**YOUR GOAL:**
Whenever "complex" appears in a line of the entries below, that line counts; give the total only.

**SOURCE MATERIAL:**
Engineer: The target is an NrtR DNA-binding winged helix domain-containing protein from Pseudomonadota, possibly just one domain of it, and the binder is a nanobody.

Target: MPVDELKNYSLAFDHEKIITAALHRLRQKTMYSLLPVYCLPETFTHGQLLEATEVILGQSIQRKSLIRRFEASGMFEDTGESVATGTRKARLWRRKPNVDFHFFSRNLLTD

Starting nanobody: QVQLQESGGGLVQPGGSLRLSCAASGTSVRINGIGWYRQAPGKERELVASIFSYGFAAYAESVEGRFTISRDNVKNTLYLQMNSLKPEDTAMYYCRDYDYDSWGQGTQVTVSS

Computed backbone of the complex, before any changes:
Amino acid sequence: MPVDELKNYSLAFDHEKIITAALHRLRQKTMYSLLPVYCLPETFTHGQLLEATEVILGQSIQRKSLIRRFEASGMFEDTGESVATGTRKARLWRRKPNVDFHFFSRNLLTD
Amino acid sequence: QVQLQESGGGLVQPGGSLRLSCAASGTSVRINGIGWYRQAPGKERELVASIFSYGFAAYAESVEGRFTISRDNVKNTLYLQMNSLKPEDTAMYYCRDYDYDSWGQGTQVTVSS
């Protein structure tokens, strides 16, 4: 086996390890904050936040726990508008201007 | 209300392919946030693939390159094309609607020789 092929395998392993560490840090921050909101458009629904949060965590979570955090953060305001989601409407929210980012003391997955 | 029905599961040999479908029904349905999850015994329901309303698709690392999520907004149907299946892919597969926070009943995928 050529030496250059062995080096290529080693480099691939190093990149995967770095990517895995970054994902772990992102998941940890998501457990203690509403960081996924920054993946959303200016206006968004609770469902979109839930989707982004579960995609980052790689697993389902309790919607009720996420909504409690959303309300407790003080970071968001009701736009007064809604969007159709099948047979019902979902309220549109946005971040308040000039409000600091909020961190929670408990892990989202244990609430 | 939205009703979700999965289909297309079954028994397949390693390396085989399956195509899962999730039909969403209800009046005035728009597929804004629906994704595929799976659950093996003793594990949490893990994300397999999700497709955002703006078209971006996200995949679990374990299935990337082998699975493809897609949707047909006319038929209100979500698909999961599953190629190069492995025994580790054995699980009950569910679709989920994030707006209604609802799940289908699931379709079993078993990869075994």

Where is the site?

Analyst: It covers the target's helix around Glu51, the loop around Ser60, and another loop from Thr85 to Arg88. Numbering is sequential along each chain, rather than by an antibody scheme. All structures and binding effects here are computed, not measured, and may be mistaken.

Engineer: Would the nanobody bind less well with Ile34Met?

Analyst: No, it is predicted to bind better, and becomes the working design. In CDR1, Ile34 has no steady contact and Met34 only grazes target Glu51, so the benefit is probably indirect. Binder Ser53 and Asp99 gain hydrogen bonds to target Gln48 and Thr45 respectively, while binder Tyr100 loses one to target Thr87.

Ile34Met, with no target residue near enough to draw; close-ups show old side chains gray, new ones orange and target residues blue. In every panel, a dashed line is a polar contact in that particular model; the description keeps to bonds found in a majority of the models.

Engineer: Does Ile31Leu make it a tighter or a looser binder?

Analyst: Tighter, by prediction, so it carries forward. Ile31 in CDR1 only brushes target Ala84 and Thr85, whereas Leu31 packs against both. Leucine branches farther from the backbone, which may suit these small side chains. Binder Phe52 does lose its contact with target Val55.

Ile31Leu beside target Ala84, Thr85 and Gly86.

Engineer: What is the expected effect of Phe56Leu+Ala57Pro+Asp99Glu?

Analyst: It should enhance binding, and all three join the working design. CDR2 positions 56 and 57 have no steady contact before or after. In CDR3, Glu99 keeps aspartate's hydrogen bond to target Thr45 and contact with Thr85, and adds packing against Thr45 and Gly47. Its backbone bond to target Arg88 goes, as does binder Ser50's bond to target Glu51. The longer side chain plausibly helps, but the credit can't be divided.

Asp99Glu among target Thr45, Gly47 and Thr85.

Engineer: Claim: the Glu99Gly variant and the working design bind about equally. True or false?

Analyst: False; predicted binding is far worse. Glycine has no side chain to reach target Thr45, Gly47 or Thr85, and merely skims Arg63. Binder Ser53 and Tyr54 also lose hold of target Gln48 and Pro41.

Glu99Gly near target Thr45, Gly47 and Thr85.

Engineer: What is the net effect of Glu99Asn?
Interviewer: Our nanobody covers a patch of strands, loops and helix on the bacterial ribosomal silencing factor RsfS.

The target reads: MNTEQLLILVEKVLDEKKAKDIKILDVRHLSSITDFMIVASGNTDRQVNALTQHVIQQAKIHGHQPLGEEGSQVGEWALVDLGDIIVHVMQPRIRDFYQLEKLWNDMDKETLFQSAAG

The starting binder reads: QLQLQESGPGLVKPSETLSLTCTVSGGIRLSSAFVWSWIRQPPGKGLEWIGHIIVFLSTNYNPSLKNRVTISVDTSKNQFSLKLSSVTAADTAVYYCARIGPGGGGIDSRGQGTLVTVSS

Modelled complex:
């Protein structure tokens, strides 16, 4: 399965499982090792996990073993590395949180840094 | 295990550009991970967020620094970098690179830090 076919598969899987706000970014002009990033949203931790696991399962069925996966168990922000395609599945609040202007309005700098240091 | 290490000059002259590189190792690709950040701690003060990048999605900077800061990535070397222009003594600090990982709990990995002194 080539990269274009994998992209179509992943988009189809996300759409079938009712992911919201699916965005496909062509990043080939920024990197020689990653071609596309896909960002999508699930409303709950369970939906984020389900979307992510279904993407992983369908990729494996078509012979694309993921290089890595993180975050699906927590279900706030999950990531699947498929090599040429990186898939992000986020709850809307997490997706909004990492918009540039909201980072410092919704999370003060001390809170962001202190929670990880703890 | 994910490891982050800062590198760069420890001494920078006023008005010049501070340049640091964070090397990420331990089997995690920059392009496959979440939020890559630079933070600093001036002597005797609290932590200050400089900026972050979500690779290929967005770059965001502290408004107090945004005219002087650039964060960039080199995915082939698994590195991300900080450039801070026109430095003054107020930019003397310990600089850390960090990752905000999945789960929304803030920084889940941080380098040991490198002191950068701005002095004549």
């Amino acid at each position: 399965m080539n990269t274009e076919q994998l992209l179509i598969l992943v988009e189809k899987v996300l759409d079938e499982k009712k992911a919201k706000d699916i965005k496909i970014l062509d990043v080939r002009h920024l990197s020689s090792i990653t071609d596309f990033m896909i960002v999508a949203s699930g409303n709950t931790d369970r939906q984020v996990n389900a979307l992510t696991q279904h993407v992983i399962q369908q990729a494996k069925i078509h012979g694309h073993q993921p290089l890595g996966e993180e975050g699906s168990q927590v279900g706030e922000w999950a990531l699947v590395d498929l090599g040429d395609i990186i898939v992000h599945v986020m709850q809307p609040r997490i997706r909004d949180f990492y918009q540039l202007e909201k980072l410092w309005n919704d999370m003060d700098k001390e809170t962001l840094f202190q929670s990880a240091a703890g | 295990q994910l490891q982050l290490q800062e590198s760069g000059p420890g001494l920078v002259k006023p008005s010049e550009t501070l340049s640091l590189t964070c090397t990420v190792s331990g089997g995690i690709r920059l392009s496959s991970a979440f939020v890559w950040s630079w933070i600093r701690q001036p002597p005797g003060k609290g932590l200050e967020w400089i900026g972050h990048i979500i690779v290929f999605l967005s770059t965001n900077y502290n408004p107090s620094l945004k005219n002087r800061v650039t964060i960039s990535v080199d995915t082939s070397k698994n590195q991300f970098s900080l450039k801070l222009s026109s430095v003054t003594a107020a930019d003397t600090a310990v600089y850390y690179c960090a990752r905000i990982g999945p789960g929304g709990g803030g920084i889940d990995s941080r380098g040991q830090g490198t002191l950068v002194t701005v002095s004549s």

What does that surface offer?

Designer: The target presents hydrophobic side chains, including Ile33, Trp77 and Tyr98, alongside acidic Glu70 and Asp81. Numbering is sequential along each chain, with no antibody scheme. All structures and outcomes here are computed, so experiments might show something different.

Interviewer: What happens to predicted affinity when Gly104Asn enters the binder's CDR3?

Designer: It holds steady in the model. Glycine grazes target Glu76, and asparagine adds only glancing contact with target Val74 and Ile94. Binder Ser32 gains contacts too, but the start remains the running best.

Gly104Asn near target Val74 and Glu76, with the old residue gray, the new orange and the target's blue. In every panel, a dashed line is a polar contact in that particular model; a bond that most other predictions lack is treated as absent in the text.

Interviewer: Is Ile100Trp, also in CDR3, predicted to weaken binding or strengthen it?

**SOLUTION TO THE PROBLEM:**
2